Les auteurs s’interrogent alors sur ce que les États-Unis peuvent faire pour déjouer la menace d’une escalade nucléaire : «  L’idéal, ce serait d’éviter des guerres contre des ennemis disposant d’armes nucléaires. Cependant, étant donné la politique étrangère américaine actuelle et ses alliances, cette option pourrait ne pas être possible. » L’alternative, selon l’étude, c’est en développant à un tel degré son propre armement pour une première frappe incapacitante que l’adversaire abandonnerait tout espoir d’imposer un rapport de force et que ses dirigeants préféreraient la « retraite doré » à l’escalade.

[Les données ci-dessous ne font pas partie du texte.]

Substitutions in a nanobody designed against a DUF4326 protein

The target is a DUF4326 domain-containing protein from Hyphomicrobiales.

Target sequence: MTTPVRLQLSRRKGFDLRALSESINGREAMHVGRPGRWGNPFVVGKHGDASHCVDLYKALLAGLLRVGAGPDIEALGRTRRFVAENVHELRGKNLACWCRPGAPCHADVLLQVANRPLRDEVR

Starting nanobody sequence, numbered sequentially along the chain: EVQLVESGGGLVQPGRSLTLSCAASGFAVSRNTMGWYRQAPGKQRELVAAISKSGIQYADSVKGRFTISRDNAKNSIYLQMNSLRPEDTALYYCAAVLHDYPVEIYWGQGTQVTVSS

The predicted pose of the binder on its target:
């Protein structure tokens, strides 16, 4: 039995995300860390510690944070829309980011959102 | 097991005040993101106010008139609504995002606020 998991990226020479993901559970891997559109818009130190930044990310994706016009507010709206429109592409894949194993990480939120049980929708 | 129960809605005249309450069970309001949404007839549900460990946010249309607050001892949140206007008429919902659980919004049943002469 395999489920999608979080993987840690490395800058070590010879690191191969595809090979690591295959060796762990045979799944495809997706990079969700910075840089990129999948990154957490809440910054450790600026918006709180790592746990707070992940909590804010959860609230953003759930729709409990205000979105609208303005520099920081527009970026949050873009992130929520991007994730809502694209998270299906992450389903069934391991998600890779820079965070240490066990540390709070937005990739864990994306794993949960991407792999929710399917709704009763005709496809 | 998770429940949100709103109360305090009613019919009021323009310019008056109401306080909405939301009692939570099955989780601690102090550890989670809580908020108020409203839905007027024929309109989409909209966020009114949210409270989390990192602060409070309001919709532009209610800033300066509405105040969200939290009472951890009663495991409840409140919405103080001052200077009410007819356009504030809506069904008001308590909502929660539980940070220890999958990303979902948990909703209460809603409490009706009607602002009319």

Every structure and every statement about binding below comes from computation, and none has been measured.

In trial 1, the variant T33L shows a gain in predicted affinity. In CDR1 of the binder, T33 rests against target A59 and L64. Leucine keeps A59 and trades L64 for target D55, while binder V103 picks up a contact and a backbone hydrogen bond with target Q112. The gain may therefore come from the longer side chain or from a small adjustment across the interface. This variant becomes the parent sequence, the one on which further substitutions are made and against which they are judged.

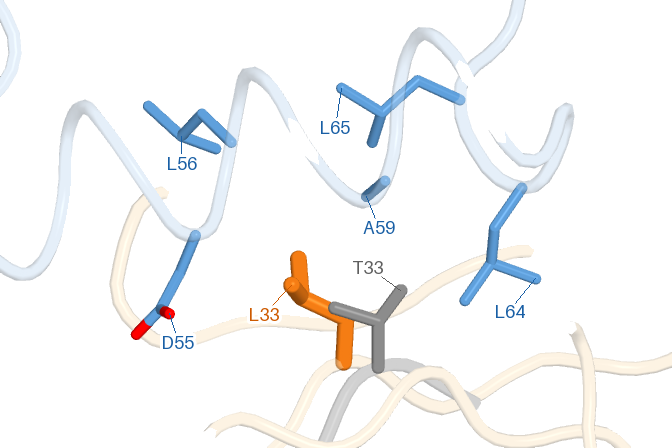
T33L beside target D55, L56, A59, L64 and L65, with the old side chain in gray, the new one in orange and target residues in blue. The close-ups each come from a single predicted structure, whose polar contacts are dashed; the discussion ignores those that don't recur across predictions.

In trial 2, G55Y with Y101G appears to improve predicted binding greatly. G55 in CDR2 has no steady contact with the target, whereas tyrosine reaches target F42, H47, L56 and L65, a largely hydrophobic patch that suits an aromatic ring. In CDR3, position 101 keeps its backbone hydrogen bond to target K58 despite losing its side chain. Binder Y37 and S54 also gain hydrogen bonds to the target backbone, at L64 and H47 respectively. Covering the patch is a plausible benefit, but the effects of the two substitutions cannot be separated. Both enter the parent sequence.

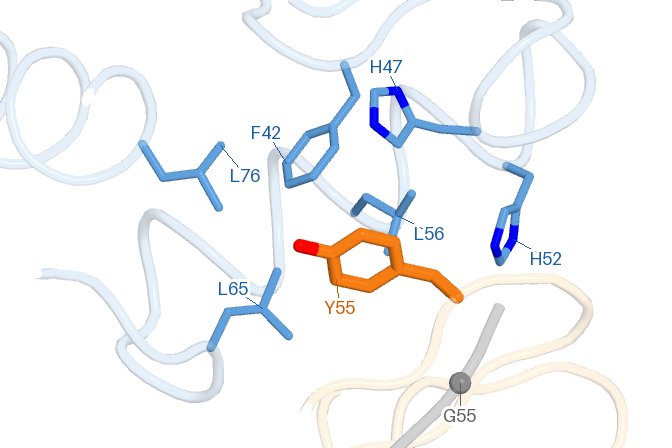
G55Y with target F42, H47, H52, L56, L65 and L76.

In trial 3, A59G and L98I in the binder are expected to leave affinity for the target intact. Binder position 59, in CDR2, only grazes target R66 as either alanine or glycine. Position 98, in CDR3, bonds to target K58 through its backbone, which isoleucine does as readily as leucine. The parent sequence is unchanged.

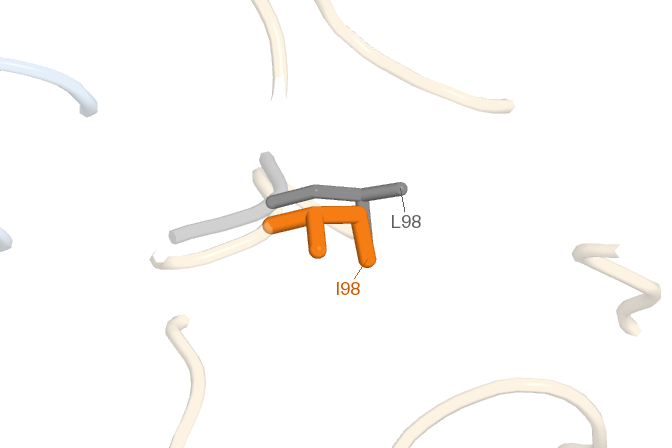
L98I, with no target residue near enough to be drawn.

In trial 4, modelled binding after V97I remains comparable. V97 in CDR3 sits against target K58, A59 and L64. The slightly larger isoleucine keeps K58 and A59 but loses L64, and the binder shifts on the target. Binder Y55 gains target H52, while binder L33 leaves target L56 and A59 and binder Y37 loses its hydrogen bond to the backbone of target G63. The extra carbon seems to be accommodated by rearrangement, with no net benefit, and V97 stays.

C’est précisément cette politique américaine que la Russie observe avec horreur dans la crise mondiale actuelle. Ainsi, nous nous retrouvons dans la spirale d’une escalade nucléaire dont le périmètre n’est pas prévisible. Toute utilisation d’armes nucléaires, peu importe son ampleur, reste un meurtre de masse. La seule vraie réponse, c’est de tout mettre en œuvre sur le plan politique pour sortir le monde d’un effondrement financier systémique dont la politique de « changement de régime » n’est que la conséquence.

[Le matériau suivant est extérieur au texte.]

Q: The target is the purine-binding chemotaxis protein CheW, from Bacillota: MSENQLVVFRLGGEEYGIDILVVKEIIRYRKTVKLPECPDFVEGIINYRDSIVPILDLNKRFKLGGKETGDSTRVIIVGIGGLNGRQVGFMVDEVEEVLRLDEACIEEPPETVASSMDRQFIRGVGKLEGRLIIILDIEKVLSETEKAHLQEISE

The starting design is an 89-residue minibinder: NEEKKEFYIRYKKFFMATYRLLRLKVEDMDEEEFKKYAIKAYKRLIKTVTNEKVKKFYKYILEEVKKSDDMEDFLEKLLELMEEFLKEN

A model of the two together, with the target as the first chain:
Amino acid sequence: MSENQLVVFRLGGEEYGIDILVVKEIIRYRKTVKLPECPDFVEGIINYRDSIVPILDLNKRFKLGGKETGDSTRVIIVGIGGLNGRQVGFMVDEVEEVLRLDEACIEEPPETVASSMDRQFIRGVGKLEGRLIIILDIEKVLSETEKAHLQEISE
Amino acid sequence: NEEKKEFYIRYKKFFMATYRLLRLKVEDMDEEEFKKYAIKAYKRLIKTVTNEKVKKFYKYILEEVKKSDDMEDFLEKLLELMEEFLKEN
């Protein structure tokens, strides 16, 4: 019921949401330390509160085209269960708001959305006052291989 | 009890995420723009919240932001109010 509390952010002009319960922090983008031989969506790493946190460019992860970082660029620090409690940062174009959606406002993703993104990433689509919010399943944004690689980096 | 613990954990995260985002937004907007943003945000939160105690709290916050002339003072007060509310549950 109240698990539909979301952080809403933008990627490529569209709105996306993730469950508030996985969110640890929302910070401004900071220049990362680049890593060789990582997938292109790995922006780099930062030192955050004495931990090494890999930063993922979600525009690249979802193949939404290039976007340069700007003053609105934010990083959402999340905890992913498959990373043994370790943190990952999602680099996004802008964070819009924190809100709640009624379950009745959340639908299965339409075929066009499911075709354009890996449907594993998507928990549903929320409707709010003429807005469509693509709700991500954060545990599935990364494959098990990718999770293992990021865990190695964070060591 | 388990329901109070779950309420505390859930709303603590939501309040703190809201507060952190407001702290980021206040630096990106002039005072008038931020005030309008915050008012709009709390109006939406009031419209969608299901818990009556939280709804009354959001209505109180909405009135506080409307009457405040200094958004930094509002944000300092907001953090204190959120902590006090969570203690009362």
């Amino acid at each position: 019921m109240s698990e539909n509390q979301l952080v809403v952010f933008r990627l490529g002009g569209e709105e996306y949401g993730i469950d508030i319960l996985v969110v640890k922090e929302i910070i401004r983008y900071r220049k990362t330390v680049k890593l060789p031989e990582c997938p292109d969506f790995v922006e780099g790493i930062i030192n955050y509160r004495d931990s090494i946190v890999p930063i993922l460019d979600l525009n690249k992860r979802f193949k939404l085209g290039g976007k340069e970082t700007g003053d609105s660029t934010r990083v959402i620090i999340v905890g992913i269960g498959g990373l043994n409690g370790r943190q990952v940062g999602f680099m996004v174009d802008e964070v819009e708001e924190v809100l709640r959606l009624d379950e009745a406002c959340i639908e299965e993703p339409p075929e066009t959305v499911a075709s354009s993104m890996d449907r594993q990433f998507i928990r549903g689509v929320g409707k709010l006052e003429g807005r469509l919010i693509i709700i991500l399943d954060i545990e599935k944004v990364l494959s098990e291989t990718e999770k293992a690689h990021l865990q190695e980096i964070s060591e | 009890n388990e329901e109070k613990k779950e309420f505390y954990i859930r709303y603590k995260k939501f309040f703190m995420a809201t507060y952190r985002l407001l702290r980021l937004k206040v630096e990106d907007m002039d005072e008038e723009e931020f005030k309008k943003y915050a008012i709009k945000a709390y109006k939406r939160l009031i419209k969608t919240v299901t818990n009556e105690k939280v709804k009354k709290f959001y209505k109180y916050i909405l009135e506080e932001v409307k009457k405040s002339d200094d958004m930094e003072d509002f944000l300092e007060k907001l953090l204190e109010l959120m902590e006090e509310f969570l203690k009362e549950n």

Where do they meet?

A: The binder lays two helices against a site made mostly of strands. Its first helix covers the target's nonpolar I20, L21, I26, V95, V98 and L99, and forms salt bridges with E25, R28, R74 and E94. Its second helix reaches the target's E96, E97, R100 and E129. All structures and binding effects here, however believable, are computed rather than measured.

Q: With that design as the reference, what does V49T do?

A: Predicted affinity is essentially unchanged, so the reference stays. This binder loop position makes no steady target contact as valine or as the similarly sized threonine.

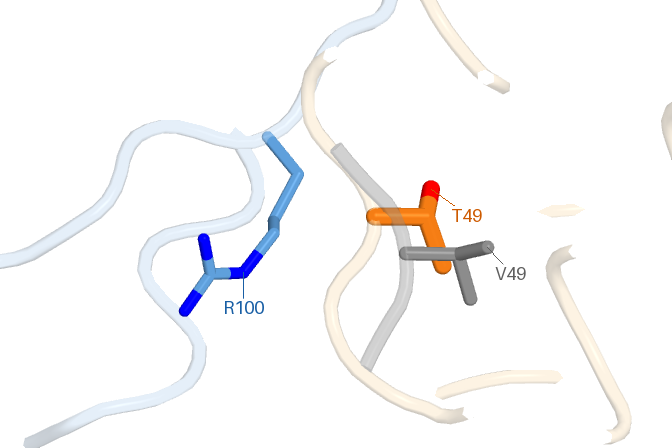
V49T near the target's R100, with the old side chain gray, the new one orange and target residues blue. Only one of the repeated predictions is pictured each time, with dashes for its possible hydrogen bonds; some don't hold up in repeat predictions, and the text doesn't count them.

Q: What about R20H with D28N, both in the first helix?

Comme alternative à ce chantage nucléaire et au compte à rebours vers une conflagration généralisée, il est grand temps de promouvoir une coopération stratégique entre les États-Unis, la Russie, la Chine et toutes les autres nations, capable, dans le cadre d’une « Initiative de défense de la Terre  », de protéger l’humanité aussi bien contre des missiles nucléaires que contre des astéroïdes et autres objets cosmiques. Cette politique ira de pair avec une politique de grands travaux infrastructurels rendue possible suite à une réforme profonde du type Glass-Steagalldu système de crédit et des banques.